Otto Haliburton ottohaliburton at comcast.net
Sun Aug 28 13:32:22 UTC 2005



> -----Original Message-----
> From: redhat-install-list-bounces at redhat.com [mailto:redhat-install-list-
> bounces at redhat.com] On Behalf Of inode0
> Sent: Sunday, August 28, 2005 8:14 AM
> To: Getting started with Red Hat Linux
> Subject: Re: NFS help
> 
> On 8/28/05, Otto Haliburton <ottohaliburton at comcast.net> wrote:
> > I am so glad that you caught the correct name, hahaha. But I don't know
> what
> > you are saying.  The purpose of the DNS is to resolve the names on a
> network
> > and everyone reports there, if your keberous server changed it's ip
> address
> > then it will be resolve in the DNS (dynamic Name server hahaha)
> 
> If my kerberos server changes its IP then DNS will be broken unless I
> configure the DNS server to hand out my kerberos server's new IP. It
> doesn't happen by magic.
> 
> John
> 
The point is it is magic.  A protocol exist through out the network where as
addresses are resolved by some one.  Routing tables and everything are
constantly being updated and changed according to what is up and what is
down and what has changed.  Networks are not static and they do change, well
something has to keep up with these changes the DNS and routing tables are
the means by which this is done, I am not saying that you can't have static
addresses on the network, but whatever address is reported is the address
that the DNS will report and I think that what you are saying is confusing.

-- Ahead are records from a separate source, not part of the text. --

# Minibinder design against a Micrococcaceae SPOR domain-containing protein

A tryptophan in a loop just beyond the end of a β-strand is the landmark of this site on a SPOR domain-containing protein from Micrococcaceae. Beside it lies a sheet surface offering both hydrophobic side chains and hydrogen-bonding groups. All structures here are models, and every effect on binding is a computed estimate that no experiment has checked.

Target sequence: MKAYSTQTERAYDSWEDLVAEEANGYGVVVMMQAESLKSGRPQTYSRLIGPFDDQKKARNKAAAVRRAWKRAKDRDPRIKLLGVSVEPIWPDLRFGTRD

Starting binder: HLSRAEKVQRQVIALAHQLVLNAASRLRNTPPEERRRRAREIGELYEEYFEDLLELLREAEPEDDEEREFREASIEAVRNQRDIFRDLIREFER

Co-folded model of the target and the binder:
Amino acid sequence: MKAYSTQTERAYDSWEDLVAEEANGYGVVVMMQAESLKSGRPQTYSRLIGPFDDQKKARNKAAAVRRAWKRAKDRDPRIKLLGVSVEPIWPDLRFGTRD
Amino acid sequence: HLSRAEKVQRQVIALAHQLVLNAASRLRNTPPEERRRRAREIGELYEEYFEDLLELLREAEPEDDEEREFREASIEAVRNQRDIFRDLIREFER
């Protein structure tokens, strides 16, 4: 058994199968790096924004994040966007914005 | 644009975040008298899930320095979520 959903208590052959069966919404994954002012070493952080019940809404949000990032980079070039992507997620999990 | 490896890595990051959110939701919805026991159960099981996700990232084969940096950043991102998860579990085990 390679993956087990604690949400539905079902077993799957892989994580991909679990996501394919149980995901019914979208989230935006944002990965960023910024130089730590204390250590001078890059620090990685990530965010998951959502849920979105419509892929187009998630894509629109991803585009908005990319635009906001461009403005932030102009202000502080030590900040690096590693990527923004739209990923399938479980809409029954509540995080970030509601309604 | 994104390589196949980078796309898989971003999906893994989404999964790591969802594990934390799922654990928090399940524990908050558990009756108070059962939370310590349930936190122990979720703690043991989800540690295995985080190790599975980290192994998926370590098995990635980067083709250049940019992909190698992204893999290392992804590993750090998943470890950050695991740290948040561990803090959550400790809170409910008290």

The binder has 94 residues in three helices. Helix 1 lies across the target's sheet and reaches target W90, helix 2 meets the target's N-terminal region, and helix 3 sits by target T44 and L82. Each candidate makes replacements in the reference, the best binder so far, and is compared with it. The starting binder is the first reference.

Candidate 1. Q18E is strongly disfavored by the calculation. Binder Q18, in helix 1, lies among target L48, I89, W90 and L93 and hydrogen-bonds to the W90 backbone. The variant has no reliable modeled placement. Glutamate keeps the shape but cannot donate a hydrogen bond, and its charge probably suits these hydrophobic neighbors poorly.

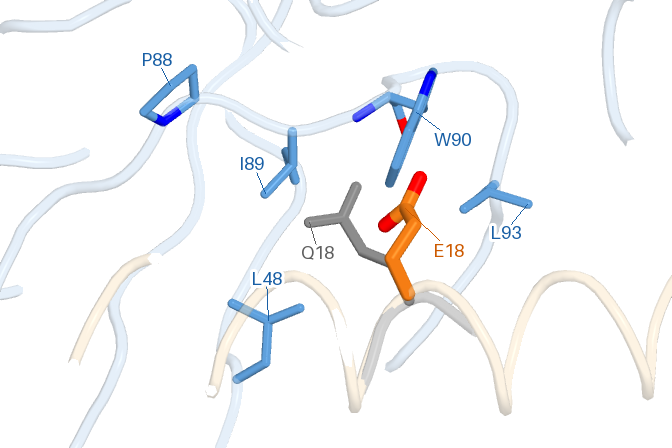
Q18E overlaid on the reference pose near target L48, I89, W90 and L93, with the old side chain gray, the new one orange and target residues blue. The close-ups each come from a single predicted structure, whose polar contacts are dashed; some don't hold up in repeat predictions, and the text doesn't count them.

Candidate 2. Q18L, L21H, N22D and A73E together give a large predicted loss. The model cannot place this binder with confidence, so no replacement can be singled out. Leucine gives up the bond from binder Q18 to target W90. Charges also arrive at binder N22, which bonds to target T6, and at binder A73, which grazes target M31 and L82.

If your server has a static address it is reporting that to the DNS and that
address will be reported.  The DNS only reports what is reported to it as
the address.  The assignment of dynamic addresses is done by the DHCP and
that is the relationship.  So what you are saying is confused and frankly
out of sorts.  That is why I don't understand what you are saying.  There is
a relationship between all elements of the network, but the main element is
to resolve addresses so that you can send messages where ever you have
access freely so if your server changes it IP address it will get reported
with the new address and the DNS is not broken your server is broken.  The
DNS does not assign addresses get it.